Critical neuroscience is an approach that addresses these contested issues surrounding the field of cognitive neuroscience from multiple viewpoints. The aim is to engage neuroscientists with researchers in the humanities and social sciences who deal with the implications of brain-based approaches to fields such as education, law, medicine, social policy, business and with the expansion of neuroscience in the University more broadly. Critical neuroscience encourages collaborative approaches to careful assessments of the status quo, longer-term impacts, potentials and problems of cognitive neuroscience within the laboratory and in the various areas of application. The project has been analyzing methods, technologies and theoretical paradigms, while also drawing on history and philosophy of science, anthropology, sociology and cultural studies, and reaching out to include practitioners from medicine, social policy, counseling and science journalism in order to better understand whether and how neuroscience could have value for these other domains.
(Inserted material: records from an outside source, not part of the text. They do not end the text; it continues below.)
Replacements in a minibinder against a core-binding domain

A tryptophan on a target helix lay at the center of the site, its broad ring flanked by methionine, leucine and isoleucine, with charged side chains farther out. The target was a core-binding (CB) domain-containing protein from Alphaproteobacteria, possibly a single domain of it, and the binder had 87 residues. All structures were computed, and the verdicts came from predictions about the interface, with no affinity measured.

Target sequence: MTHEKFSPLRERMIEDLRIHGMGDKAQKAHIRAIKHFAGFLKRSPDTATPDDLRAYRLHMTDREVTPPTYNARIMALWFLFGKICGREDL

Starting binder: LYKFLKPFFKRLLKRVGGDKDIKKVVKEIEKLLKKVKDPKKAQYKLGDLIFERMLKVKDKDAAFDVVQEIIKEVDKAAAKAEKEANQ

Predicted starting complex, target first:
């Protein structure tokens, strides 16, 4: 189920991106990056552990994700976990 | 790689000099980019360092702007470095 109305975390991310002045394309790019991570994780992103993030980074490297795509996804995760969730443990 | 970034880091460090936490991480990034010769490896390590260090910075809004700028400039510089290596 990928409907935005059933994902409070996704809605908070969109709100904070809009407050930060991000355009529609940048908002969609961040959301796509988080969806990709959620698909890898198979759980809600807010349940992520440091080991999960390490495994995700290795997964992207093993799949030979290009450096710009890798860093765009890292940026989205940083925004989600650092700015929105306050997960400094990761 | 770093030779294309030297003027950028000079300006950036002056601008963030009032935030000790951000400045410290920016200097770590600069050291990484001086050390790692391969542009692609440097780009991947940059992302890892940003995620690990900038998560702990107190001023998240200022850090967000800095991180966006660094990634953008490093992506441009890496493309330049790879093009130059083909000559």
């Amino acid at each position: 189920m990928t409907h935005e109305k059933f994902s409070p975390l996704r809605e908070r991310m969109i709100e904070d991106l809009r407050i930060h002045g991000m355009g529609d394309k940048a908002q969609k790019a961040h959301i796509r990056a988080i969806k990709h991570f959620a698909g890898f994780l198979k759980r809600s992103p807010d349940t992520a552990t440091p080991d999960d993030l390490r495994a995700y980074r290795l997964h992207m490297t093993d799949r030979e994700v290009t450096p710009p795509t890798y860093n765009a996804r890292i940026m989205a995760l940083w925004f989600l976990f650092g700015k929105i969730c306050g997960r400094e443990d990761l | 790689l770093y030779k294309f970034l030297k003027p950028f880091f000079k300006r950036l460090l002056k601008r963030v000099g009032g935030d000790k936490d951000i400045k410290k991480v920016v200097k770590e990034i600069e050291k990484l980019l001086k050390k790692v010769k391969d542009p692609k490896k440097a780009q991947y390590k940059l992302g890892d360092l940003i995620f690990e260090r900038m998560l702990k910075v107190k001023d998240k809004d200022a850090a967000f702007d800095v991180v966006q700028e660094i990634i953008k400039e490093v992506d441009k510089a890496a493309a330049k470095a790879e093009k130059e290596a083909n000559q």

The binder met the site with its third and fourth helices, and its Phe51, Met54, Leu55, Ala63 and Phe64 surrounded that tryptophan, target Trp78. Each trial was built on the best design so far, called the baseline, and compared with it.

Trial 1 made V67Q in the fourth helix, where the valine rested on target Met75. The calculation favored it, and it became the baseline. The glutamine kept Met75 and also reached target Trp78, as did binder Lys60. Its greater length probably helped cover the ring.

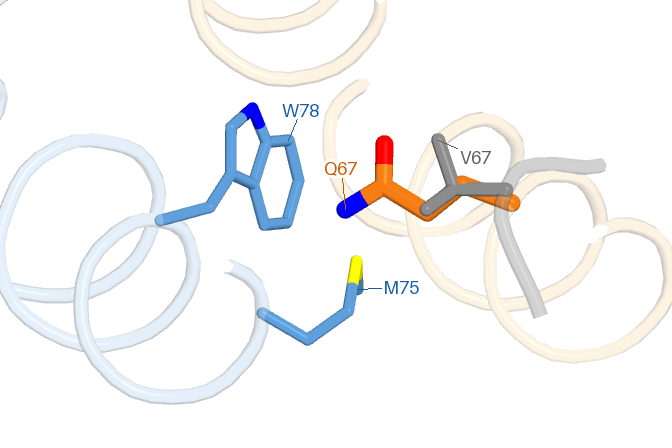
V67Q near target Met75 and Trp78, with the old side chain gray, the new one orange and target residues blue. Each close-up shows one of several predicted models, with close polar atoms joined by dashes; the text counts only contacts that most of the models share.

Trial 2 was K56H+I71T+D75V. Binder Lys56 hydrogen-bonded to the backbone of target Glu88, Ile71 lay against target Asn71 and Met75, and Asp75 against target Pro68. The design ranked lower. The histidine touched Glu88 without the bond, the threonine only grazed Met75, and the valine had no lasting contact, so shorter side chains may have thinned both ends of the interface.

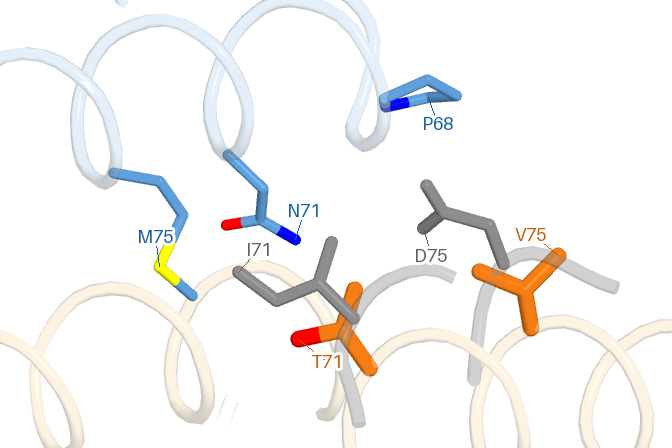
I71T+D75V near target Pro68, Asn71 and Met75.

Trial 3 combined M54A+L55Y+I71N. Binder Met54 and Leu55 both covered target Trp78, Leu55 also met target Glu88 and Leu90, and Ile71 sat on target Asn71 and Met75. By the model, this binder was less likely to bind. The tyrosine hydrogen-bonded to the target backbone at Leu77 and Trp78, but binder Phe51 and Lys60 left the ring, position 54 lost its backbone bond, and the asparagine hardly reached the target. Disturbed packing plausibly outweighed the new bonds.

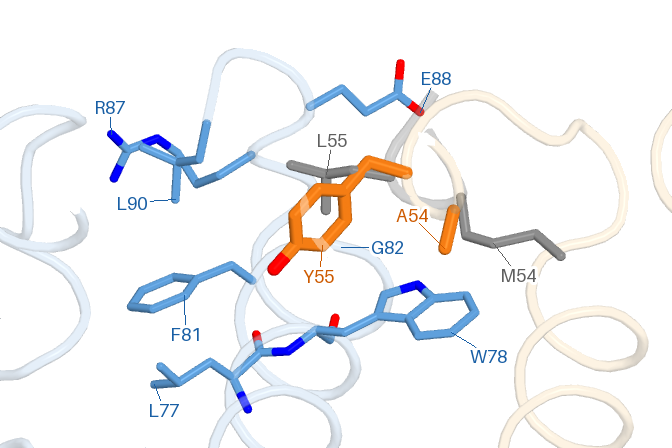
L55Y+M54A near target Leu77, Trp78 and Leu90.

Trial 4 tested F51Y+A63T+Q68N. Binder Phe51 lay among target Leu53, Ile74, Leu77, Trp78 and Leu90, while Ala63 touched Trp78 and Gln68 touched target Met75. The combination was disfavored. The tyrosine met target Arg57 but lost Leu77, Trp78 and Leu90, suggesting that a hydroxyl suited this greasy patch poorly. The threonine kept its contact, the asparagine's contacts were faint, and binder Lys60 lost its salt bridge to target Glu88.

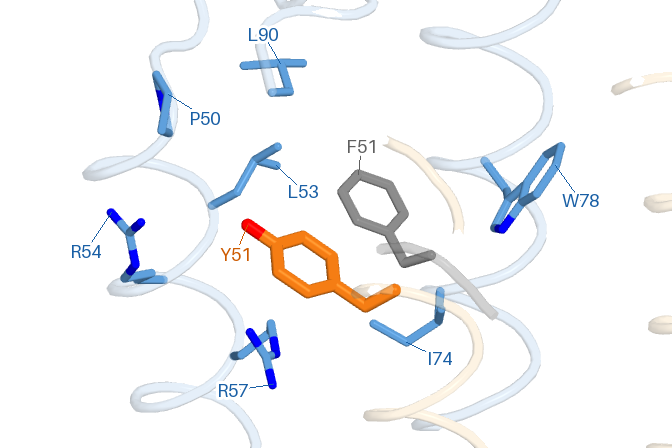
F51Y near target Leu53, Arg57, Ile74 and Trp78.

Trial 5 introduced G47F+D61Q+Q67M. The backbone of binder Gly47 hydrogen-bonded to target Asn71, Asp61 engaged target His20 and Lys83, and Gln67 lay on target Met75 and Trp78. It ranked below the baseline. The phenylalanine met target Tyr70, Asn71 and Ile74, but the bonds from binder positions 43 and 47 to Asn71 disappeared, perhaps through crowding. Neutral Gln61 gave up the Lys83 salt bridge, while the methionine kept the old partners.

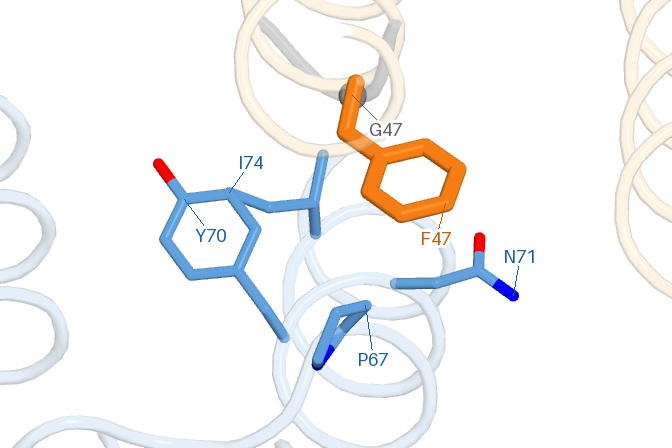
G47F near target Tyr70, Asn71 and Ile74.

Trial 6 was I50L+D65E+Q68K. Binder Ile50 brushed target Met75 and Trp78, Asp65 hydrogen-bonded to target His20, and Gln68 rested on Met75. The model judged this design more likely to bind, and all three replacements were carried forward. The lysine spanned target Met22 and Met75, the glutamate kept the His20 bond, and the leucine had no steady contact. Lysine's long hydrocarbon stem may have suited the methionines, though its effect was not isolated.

For this Research Topic, we welcome researchers from these fields to contribute work in all areas of critical neuroscience. Issues to be addressed could include answers to the following questions: Can an interdisciplinary neuroscience informed by research in the humanities deliver on the promises articulated by large-scale agendas that seek to “transform” medicine and “revolutionize” our understanding of ourselves? What are the primary challenges to this ambitious agenda? What are the chief technical, methodological and theoretical challenges in cognitive neuroscience for the next decade, and what are the most promising ways to address them? What could we learn from the outcomes of the Human Genome Project? Will neuroimaging continue to be the method of choice in cognitive neuroscience? We encourage experimentalists at the core of the field as much as historians of science, STS scholars and philosophers to contribute. We especially welcome contributions co-authored by scholars from different fields.